Building Community
We are from St. Paul, Minnesota.
That was part of the brief introduction my wife and I gave as we met a new group of people with whom we would be traveling. It was on the heels of ICE significantly diminishing its presence in our state. I have always had a certain measure of pride in being from Minnesota, but like many, I feel it now more than ever. As we got to know other group members and they inquired about the experience of living through what they had only read about, several group members literally thanked us for what we had done with resisting ICE. In many respects, it felt like what I imagine it is like for veterans when they hear someone thank them for their service. We, of course, knew our part was small and less consequential than others. All the same, we felt pride in our state, our city, our neighborhoods.
In many respects, spring is a season for the unleashing of pride. Parents are filled with pride as the child they have encouraged and supported walks across the stage to receive their diploma or parents simply take a measure of their child’s maturing as they dress for a prom. Family and friends are filled with joy and pride as a young couple stands facing each other, committing themselves to a lifetime of love. It is a time of year when awards are given, achievements acknowledged and in all these things, pride is like a bouquet filling the room with its gentle and fragrant presence.
As a virtue, pride is essential. It reminds us of our self-worth, our dignity. It can come from the things we do and accomplish or it can come from our identity, our belonging to a particular group or place. We are proud of our community, its many historic and new restaurants, thriving coffee shops, breweries, independent businesses, parks or annual events like the Art Crawl. Black pride, gay pride or any identity pride often came into being because people have been told that their particular identity makes them lesser and therefore not deserving of pride. To claim pride is to claim your worth. Pride is strongest, however, when it comes from the awareness we have great value and worth just by being, requiring no achievement or affiliation, but simply our existence is sufficient to feel pride. In religious terms, this is what is meant to be created in the image of God. Every human being is entitled to this pride.
Unfortunately, pride is not only recognized as a needed virtue, it can also become a destructive vice. It is considered a foundational stone on which other destructive vices are built like greed, vanity or envy. Proverbs in the Hebrew Scriptures warns. “Pride goes before destruction and a haughty spirit before a fall.” Pride as a vice is the polar opposite of humility. White supremacists have pride in their identity, but it demands the diminishment of other identities. Rather than graciously receive praise, destructive pride demands adulation, including such things as having one’s name affixed in places of prominence. Pride as a vice seeks to fill a void, a hole that no amount of praise or adulation can ever fill because it is disconnected from an internal awareness of value and worth.

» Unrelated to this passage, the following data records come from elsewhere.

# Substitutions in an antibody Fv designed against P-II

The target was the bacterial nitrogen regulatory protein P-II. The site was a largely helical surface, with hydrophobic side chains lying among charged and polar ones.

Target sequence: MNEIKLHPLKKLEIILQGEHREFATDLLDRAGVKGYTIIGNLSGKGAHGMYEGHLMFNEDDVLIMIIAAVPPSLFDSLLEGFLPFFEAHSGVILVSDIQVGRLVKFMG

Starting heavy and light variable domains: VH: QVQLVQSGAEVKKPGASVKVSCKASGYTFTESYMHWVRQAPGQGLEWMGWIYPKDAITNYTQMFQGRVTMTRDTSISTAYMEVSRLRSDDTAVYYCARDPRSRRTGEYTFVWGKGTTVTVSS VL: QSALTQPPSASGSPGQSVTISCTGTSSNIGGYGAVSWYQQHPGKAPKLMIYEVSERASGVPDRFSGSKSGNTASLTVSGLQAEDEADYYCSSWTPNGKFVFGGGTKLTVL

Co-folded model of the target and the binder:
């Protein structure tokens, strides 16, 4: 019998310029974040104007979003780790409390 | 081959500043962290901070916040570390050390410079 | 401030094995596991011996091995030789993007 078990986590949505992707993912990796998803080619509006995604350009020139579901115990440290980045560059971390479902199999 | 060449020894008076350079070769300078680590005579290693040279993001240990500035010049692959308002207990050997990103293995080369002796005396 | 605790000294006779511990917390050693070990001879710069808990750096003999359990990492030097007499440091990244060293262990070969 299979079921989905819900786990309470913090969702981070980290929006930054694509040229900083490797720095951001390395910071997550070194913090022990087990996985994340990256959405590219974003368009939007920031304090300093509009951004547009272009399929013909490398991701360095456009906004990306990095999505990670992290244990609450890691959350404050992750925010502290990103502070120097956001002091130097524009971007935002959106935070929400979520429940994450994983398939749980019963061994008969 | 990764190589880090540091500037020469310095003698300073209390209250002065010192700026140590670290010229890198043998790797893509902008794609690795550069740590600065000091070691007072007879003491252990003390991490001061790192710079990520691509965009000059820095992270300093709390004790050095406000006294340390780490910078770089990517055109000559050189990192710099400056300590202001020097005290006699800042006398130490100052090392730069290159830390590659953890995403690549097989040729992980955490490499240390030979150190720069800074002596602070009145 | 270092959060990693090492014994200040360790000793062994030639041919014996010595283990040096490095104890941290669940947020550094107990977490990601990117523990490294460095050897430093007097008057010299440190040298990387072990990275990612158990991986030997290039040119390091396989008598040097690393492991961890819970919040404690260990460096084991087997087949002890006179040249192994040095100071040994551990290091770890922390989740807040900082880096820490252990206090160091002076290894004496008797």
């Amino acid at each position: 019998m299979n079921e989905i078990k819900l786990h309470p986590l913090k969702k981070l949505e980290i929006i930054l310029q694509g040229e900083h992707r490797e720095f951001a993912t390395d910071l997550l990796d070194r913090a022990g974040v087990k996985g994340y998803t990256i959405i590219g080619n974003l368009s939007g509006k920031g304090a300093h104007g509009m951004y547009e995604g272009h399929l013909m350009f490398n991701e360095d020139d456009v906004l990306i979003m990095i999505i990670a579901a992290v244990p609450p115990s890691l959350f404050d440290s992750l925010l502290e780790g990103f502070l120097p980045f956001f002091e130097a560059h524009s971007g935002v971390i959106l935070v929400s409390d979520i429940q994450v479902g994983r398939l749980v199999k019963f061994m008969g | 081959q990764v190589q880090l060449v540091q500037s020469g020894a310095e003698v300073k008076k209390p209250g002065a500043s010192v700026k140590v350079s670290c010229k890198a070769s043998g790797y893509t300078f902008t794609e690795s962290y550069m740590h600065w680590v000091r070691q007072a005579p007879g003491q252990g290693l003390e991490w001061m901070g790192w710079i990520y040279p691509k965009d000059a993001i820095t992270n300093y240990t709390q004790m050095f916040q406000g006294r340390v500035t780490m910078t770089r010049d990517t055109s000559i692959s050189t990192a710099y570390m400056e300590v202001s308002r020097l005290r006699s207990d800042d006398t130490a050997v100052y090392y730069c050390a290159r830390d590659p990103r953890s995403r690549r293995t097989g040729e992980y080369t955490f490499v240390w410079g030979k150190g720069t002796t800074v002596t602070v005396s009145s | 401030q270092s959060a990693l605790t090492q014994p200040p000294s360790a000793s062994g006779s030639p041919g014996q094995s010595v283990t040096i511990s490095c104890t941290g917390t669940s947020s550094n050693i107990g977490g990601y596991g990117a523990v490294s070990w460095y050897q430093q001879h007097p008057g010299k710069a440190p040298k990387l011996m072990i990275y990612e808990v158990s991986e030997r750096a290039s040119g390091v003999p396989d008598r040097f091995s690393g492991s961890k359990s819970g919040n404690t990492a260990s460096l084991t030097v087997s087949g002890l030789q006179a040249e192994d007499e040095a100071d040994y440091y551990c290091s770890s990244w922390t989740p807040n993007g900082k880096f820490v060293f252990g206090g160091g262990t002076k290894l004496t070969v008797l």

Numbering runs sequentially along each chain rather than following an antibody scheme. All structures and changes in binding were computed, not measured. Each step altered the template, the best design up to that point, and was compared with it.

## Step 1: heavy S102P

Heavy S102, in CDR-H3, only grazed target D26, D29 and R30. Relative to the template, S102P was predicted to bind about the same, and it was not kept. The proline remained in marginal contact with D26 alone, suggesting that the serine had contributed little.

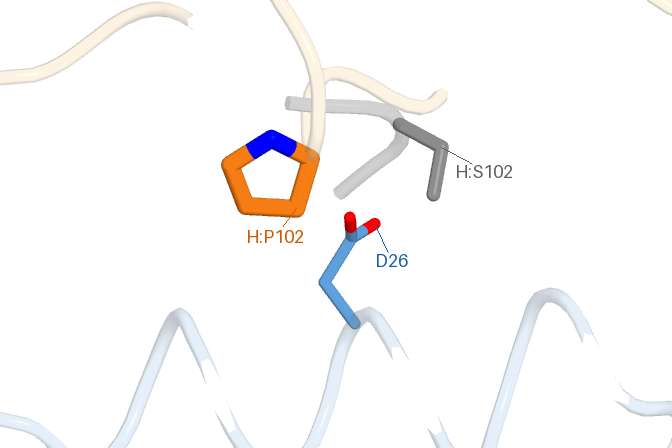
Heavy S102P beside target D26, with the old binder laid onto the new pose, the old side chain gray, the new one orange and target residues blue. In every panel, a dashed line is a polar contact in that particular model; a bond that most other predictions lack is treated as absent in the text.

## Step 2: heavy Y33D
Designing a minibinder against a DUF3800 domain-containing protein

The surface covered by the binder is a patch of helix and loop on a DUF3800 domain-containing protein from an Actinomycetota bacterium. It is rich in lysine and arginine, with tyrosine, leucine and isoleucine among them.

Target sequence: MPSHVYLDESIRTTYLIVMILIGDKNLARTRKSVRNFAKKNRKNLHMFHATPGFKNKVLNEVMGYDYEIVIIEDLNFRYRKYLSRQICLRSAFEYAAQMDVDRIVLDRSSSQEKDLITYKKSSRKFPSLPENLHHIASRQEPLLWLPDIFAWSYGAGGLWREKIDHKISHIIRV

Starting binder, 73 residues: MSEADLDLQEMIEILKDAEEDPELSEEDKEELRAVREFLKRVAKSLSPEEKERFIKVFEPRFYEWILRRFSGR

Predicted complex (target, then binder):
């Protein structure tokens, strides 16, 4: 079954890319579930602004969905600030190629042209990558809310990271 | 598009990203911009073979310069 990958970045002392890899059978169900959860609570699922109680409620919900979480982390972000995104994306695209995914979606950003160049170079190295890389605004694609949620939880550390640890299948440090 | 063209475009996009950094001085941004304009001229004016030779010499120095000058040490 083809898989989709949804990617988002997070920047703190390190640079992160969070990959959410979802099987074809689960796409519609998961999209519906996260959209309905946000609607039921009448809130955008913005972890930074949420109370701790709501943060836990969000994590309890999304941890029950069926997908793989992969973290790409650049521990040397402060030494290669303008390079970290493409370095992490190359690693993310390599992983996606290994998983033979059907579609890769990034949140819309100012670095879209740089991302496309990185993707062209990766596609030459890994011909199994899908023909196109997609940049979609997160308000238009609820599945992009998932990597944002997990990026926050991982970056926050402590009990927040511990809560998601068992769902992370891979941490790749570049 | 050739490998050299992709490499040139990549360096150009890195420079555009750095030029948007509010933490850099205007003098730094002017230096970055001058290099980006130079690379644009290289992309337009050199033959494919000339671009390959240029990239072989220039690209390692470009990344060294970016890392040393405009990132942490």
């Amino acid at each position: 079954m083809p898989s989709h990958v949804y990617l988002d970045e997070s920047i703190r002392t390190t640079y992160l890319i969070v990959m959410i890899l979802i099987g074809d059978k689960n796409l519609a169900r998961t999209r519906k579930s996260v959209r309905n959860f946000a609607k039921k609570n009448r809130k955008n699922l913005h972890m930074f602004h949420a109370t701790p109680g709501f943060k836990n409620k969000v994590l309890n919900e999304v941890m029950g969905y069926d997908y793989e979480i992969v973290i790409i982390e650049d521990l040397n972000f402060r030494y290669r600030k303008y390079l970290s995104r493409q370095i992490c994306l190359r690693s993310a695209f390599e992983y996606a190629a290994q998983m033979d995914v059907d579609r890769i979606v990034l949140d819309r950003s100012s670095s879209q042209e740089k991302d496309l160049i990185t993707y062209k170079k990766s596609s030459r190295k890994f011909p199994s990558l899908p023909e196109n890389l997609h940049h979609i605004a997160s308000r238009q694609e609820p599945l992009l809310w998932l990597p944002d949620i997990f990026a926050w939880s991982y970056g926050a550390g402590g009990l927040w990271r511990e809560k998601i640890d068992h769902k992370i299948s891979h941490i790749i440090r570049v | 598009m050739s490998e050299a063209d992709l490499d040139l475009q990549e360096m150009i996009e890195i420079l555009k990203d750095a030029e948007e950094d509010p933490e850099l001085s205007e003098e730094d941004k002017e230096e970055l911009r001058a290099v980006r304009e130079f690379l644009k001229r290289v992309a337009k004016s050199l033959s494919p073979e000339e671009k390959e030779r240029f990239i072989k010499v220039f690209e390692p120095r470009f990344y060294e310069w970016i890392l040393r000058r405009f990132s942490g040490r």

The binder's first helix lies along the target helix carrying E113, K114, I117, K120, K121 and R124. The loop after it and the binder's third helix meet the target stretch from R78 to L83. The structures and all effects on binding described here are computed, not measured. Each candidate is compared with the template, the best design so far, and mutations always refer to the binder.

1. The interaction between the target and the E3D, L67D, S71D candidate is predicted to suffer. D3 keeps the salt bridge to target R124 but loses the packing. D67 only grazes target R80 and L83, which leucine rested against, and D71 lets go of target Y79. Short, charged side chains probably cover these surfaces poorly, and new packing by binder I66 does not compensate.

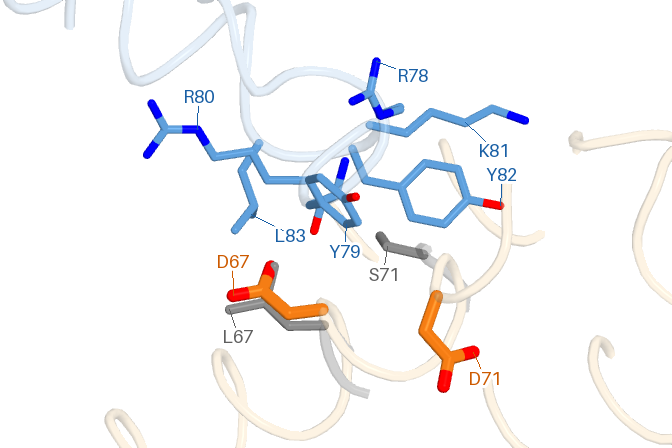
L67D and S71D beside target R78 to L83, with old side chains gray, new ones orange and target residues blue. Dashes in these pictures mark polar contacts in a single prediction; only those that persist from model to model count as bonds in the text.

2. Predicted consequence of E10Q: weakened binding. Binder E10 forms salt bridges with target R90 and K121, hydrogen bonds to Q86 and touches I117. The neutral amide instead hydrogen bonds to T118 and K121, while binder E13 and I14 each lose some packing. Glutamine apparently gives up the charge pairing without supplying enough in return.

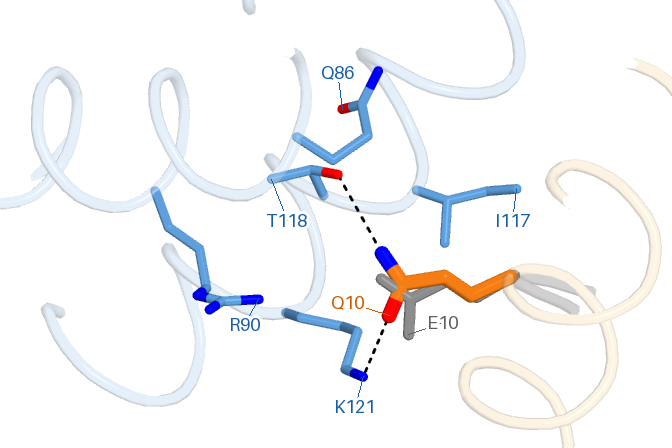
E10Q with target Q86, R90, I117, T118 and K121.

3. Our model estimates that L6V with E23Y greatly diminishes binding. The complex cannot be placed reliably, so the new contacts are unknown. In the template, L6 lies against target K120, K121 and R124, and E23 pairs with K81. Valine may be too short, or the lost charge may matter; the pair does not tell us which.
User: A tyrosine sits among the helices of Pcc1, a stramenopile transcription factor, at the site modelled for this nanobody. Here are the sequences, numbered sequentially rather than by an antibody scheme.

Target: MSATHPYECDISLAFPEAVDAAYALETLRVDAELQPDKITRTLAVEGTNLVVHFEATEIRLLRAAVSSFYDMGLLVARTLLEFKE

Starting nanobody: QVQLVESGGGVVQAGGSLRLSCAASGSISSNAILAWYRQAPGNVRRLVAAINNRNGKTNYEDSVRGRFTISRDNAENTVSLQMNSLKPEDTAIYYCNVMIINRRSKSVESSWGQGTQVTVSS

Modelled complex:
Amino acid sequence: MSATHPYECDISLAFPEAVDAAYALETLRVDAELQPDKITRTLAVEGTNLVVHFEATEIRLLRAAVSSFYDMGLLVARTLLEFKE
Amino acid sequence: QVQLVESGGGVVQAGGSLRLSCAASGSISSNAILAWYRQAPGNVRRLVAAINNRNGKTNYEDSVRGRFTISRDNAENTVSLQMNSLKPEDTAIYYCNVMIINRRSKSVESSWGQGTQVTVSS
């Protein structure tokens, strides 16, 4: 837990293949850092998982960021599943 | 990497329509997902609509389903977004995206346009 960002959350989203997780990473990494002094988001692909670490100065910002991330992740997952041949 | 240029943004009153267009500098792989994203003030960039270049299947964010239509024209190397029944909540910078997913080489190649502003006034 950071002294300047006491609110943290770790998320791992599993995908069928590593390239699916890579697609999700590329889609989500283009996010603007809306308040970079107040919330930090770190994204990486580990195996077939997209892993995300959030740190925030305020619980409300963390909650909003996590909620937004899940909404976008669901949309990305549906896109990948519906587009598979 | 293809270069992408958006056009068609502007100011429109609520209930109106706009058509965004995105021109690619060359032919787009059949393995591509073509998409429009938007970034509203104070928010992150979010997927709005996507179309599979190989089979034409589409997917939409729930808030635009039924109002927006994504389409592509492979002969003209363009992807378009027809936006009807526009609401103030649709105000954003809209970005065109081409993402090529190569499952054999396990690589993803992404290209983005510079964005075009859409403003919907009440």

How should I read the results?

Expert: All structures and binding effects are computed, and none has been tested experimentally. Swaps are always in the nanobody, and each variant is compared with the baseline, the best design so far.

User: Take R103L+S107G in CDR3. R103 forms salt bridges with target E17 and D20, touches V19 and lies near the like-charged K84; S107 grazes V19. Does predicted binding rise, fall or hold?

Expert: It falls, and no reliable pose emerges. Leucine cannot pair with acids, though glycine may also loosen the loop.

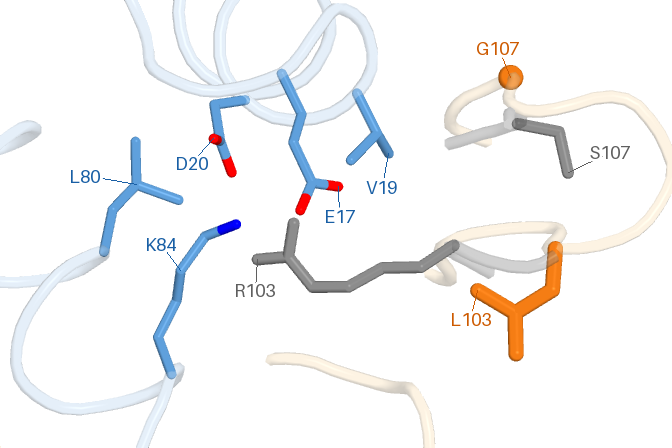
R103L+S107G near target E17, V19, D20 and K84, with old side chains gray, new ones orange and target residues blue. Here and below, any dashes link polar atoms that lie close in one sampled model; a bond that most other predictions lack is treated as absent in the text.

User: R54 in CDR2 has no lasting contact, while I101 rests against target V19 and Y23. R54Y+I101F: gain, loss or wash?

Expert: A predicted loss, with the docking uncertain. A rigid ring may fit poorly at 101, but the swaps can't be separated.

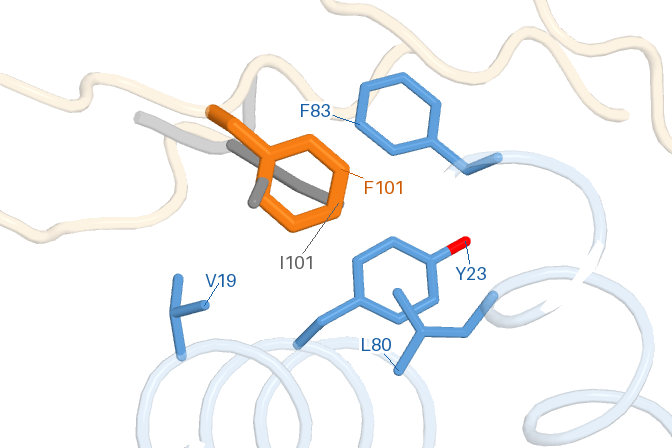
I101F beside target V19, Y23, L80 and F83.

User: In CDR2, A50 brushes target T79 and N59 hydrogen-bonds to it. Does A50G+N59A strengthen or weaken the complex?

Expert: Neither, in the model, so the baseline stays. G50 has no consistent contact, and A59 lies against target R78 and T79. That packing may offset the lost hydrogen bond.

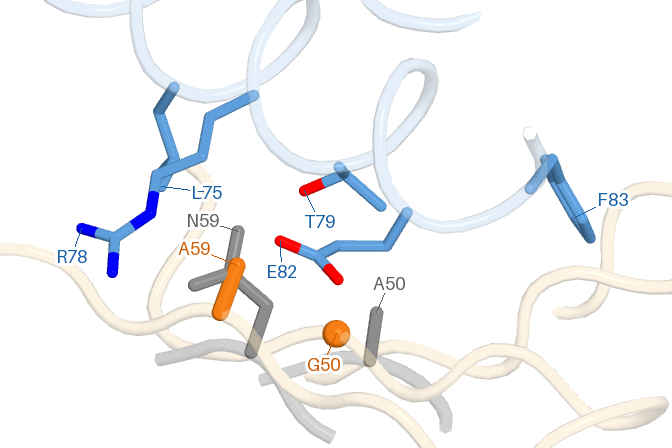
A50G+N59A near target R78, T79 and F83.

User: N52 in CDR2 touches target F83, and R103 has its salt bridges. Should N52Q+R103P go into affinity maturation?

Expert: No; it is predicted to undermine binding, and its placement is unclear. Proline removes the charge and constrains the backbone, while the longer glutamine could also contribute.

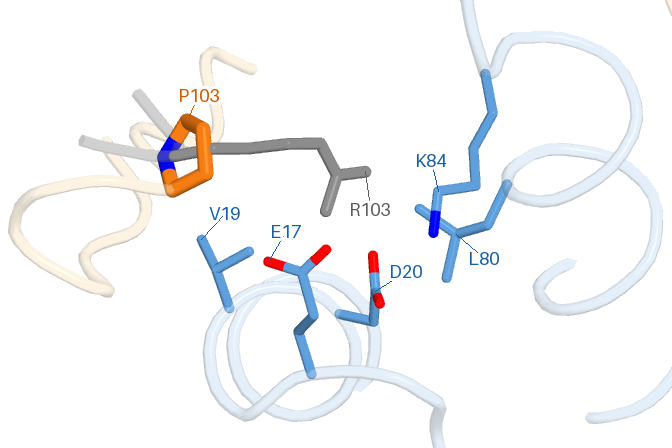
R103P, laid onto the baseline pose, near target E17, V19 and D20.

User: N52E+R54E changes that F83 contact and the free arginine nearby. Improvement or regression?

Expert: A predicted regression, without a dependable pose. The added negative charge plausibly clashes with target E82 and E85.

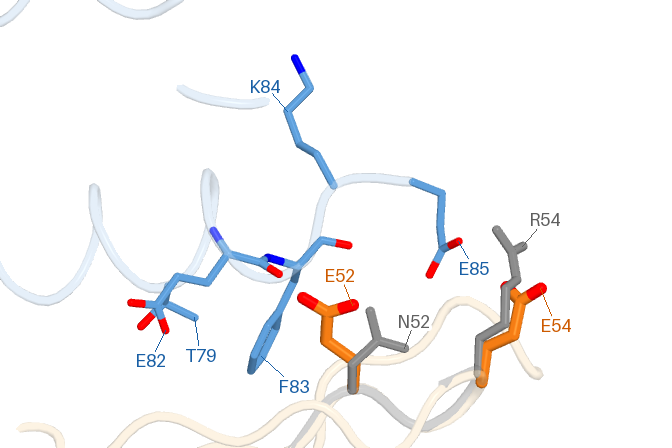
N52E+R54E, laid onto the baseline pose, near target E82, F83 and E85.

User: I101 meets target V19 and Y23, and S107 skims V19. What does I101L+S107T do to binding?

Pride can be either a virtue enhancing life or a vice diminishing life. Recently a friend of ours showed us her new tattoo. It was the Minnesota resistance loon sitting proudly and strongly on cubes of ice. When ICE was terrorizing children and their parents, she was part of a group of teachers who helped organize meals for families, bringing food to their homes. The loon symbolized the pride she felt in being part of a group that showed compassion and caring for those in need. Hers was a pride that enhanced life.
Communities are strongest; our state is strongest, when our shared pride is based precisely on the way we work together in building spaces and places where all are welcome and everyone can thrive, where each one can discover the pride of knowing their own value and worth.